New Strategies for Minimizing Tumor Lysis Syndrome and Treatment-Related Infection
Of studies providing insight for managing the complications of cancer treatments, two are notable for practical clinical value. In one, the greater efficacy of rasburicase over allopurinol for tumor lysis syndrome (TLS) was credited with a reduction in complications, such as rehospitalizations. In the other, relative risk estimates for daratumumab-related infections in patients with multiple myeloma were cited for encouraging surveillance and early intervention.
The evaluation of rasburicase for TLS was drawn from a database. Of the 265 patients treated with this drug, 189 received treatment in the outpatient setting. None required readmission for TLS, according to Ali McBride, PharmD, MS, Department of Pharmacy, University of Arizona Cancer Center, Tucson.
Of those receiving rasburicase three or more days after the start of chemotherapy, 54% had first received allopurinol, “indicating failure of allopurinol alone,” Dr. McBride reported. As a result, it is likely that initiation of rasburicase aborted a potentially meaningful TLS complication including, for outpatients, rehospitalization.
This is significant because “the published data for charges incurred for inpatient treatment of TLS is shown to be $151,917,” Dr. McBride noted. He believes these data show that allopurinol “is frequently inadequate” for TLS and that utilization of rasburicase in the outpatient setting is “a means to lower the total cost of care.”
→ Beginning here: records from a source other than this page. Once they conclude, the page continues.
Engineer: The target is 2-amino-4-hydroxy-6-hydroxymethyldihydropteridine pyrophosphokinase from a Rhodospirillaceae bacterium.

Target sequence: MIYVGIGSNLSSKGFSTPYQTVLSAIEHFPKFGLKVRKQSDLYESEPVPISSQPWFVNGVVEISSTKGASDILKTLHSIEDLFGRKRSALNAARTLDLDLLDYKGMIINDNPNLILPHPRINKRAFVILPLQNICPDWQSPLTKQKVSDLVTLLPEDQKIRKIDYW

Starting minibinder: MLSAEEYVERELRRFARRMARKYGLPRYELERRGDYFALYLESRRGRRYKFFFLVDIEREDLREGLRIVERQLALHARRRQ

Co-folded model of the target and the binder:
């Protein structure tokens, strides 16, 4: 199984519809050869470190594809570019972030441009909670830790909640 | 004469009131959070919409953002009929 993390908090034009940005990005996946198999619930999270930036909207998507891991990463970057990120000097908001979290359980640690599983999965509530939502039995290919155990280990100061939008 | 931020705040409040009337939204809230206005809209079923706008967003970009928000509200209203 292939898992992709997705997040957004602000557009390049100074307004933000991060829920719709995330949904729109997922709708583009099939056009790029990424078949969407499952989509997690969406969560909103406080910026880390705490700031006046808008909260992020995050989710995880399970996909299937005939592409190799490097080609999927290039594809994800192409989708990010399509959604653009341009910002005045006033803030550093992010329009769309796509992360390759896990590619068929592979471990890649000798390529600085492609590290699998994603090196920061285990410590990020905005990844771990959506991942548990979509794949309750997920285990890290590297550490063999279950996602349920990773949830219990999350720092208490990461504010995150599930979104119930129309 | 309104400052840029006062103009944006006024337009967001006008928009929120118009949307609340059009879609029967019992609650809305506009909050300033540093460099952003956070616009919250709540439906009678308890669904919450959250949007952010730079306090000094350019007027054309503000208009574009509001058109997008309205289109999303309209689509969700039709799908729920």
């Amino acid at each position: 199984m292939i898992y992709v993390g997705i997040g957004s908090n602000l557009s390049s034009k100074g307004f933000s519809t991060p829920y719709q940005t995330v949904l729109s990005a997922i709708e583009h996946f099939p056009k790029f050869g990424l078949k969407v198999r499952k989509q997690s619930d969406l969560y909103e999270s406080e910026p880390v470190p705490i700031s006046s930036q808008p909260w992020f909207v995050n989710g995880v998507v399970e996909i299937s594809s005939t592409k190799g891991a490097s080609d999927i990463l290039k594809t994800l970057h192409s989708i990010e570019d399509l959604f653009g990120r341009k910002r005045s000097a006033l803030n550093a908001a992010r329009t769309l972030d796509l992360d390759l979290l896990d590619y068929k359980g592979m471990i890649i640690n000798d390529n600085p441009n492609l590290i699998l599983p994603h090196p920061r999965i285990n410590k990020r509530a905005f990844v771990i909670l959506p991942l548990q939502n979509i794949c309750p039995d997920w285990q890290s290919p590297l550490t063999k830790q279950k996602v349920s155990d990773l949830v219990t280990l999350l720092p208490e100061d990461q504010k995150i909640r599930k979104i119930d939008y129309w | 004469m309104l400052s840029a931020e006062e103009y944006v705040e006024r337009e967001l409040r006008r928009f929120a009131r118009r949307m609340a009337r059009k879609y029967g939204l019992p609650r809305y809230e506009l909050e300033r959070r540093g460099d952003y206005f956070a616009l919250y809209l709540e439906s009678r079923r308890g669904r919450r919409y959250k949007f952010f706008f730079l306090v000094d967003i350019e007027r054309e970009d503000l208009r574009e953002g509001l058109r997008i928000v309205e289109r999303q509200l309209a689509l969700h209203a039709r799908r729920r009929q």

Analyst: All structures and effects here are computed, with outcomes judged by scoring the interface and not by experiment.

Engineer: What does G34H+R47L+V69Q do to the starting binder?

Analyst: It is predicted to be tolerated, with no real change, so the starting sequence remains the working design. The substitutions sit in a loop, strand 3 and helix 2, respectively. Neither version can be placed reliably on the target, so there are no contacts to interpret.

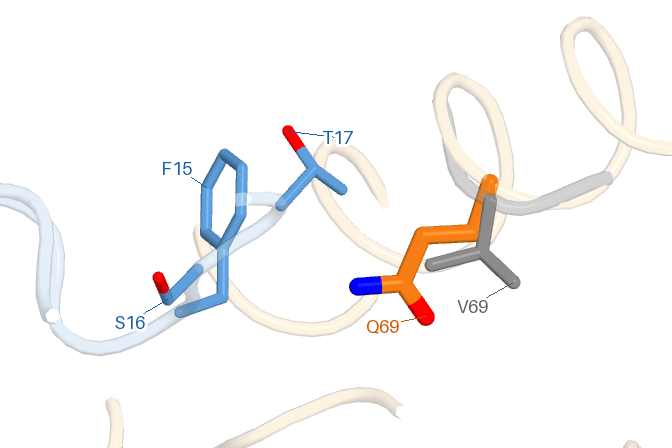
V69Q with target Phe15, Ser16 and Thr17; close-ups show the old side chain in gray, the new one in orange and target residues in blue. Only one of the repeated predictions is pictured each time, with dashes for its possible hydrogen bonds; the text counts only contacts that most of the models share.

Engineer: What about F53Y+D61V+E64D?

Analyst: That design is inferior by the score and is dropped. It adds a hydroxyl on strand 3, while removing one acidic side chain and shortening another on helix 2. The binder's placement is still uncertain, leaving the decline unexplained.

In another study relevant to cancer treatment-related complications, the goal was to quantify the risk of infection imposed by daratumumab when employed in the treatment of multiple myeloma. When derived from the published phase 3 data, the results showed a 27% increase in the relative risk (RR) of high-grade infections (RR 1.27; P=0.0001).
These results suggest that multiple myeloma patients taking daratumumab should be monitored for infection so that “timely intervention with proper supportive care” can be provided, according to Thura Win Htut, MBBS, Hematology Department, Aberdeen Royal Infirmary Hospital, Aberdeen, UK.
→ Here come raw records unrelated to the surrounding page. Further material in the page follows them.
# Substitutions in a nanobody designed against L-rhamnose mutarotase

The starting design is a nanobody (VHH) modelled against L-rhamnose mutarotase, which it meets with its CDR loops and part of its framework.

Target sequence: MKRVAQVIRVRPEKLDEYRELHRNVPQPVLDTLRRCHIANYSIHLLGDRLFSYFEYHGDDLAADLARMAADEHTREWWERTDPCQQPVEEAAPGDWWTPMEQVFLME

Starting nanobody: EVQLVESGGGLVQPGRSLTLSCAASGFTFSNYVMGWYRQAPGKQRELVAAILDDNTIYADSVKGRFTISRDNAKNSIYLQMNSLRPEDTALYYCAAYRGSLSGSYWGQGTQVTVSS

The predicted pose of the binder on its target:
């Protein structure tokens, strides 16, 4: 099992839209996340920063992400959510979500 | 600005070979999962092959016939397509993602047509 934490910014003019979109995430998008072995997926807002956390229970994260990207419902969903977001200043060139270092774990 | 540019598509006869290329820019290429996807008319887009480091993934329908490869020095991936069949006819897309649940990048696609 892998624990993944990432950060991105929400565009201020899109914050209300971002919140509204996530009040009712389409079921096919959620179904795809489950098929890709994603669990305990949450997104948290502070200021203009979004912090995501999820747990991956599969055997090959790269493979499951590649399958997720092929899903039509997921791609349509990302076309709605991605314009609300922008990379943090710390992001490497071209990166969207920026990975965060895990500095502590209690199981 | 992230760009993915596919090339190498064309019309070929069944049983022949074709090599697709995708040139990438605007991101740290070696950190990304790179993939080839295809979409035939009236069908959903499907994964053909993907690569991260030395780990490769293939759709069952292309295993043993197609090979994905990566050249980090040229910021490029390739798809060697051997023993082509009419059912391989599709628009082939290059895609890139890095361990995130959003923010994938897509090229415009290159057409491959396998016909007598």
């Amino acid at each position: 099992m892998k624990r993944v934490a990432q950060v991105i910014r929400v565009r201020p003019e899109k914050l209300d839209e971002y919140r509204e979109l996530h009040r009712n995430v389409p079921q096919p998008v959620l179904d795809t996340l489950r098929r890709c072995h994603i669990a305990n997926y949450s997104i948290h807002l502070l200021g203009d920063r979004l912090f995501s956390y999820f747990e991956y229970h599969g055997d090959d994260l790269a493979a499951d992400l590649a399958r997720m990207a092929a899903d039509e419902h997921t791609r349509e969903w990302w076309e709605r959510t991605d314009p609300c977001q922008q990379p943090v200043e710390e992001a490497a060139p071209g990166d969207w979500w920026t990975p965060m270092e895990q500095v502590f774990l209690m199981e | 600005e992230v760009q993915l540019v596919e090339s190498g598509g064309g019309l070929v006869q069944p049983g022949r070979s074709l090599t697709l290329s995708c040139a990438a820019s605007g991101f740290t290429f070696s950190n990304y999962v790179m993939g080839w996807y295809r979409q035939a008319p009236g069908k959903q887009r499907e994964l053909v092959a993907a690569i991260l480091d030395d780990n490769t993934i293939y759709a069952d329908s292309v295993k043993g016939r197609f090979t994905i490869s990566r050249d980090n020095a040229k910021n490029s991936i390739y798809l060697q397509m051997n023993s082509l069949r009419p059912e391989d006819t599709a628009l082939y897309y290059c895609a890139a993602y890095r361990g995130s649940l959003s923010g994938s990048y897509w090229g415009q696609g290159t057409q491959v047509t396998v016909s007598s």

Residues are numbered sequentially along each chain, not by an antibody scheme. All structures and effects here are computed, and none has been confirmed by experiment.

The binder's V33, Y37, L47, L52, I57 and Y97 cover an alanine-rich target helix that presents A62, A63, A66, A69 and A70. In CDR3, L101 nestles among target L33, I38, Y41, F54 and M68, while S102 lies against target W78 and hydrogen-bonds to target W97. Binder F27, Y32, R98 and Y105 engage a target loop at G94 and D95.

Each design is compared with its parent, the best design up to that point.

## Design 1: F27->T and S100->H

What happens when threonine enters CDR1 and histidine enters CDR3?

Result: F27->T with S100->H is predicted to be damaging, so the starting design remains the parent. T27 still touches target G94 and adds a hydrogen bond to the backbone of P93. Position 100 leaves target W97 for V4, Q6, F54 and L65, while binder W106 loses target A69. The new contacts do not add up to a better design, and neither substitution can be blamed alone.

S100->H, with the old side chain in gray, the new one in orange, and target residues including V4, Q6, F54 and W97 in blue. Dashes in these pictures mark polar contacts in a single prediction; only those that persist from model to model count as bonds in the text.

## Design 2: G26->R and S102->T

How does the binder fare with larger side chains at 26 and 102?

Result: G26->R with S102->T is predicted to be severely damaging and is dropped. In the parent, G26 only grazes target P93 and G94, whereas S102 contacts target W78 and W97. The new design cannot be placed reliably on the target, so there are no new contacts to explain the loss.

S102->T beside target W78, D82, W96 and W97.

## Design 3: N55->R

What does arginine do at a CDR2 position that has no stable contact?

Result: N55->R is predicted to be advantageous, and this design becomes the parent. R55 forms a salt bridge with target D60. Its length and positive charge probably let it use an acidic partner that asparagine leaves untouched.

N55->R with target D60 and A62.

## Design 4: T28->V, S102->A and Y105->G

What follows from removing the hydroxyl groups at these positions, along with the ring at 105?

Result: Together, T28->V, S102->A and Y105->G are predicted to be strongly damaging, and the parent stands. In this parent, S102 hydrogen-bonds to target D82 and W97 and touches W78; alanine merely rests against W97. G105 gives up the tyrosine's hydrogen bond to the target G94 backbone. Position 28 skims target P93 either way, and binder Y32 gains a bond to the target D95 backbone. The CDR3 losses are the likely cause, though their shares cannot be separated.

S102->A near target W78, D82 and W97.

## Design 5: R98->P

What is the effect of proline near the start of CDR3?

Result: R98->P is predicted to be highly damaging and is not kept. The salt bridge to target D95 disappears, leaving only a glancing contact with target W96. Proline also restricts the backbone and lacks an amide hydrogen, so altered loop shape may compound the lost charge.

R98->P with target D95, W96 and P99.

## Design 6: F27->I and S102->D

The risk of infection does not negate the value of daratumumab, which is associated with improved OS in multiple myeloma, but Dr. Htut suggested that awareness of this risk and early control of infection could circumvent the risk of a potentially life-threatening complication. According to the data, the risk of high-grade pneumonia was particularly elevated (RR 2.07) in those with newly diagnosed multiple myeloma.